Terrasol is also a participant in the material aid project of EPOCA, the Environmental Project on Central America. The project supports the work of several environment- and energy-oriented organizations, including the Nicaragua Windmill Repair Project, Integrated Pest Management, and Campesino a Campesino (agricultural training).
Terrasol is interested in approaching other international Nicaragua solidarity organizations, such as sister city groups and construction brigades, to propose collaboration. We would ask that these groups incorporate photovoltaics into their support work for new construction or other community development activities. In kind, we would offer technical support in design, procurement, and installation of PV systems. An advantage of working with such groups is that they often have ongoing relationships with the particular communities they support, so that long-term system maintenance is facilitated.
We are also considering the use of PVs in Nicaragua for refrigeration at health centers, as well as for pumping water for irrigation. Such an expansion of activity will depend both on Nicaraguan interest and on outside funding larger than Terrasol's current resources.

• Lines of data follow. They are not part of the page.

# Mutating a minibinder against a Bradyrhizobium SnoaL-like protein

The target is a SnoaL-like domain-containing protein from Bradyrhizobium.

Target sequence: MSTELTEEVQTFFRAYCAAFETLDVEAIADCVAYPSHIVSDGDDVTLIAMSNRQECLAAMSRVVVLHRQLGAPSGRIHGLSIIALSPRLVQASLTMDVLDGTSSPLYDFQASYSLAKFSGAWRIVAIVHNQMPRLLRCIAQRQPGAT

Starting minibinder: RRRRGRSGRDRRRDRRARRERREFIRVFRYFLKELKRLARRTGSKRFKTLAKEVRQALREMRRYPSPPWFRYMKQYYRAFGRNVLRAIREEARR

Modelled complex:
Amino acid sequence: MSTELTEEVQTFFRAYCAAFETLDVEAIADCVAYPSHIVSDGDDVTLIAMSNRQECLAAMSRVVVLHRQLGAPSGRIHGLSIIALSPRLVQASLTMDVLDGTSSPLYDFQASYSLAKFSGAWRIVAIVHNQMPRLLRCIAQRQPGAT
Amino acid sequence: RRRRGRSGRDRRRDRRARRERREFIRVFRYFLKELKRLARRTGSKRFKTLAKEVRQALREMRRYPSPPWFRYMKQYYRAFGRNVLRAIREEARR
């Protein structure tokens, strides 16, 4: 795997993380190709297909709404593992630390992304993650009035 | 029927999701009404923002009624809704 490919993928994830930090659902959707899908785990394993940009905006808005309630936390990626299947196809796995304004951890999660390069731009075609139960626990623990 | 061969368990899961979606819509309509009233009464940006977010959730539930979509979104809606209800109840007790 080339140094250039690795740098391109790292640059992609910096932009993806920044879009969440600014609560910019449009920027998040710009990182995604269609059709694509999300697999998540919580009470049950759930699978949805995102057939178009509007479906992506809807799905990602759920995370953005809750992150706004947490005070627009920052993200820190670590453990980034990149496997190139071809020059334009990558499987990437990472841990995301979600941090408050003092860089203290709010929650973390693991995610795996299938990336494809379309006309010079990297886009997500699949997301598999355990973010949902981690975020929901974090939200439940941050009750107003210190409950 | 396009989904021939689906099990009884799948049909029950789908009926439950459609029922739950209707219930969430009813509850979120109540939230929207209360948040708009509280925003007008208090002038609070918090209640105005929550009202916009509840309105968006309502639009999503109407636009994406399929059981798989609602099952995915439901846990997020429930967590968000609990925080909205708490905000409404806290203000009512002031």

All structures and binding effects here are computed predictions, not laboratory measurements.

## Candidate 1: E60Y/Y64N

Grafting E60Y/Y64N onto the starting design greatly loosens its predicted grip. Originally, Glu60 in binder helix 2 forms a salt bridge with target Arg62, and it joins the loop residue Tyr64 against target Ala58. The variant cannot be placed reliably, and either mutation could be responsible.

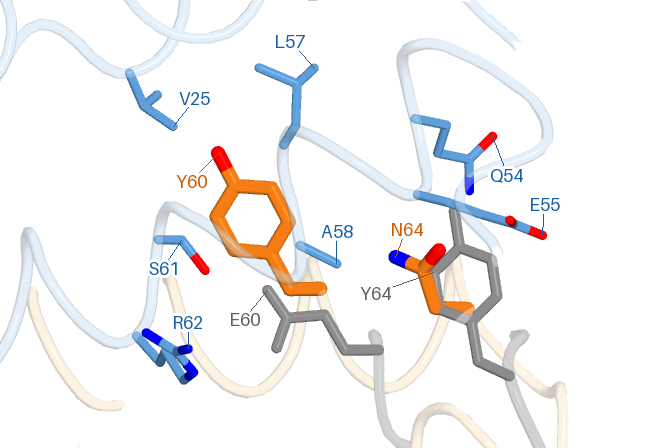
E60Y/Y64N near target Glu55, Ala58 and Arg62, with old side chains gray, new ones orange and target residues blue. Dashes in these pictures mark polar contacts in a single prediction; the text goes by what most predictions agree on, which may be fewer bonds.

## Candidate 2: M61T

We are very pleased with the development of the network of organizations within Nicaragua promoting solar energy. Their involvement and enthusiasm is essential to the success of any internationally-aided project. Decisions on site selection, training of technicians, and ongoing maintenance should rest squarely with the Nicaraguans. The ultimate goal of such "technology transfer" is as much self-sufficiency as is possible under the current economic situation.
Terrasol views the current phase of its work as a pilot project. By no means have we concluded that small photovoltaic systems at numerous sites are the best approach to rural electrification in Nicaragua. We hope that our experience will provide guidance in answering questions that have already been raised by our work. Developments in PV technology as well as cooperation of friendly governments will be crucial in answering some of these:
*Given their cost and the fact that they come from foreign sources, are photovoltaics a viable energy resource for Nicaragua?
*Should we aim for larger scale project, with significant international funding?
*Rather, or additionally, should we experiment with a different technology?
*How can we work best with Nicaraguan the government, given its severely limited resources?
*What is the evolving role of internationals in this process?
We sincerely hope that this conference serves as a forum for open discussion of these and other issues related to independent renewable energy generation in Nicaragua.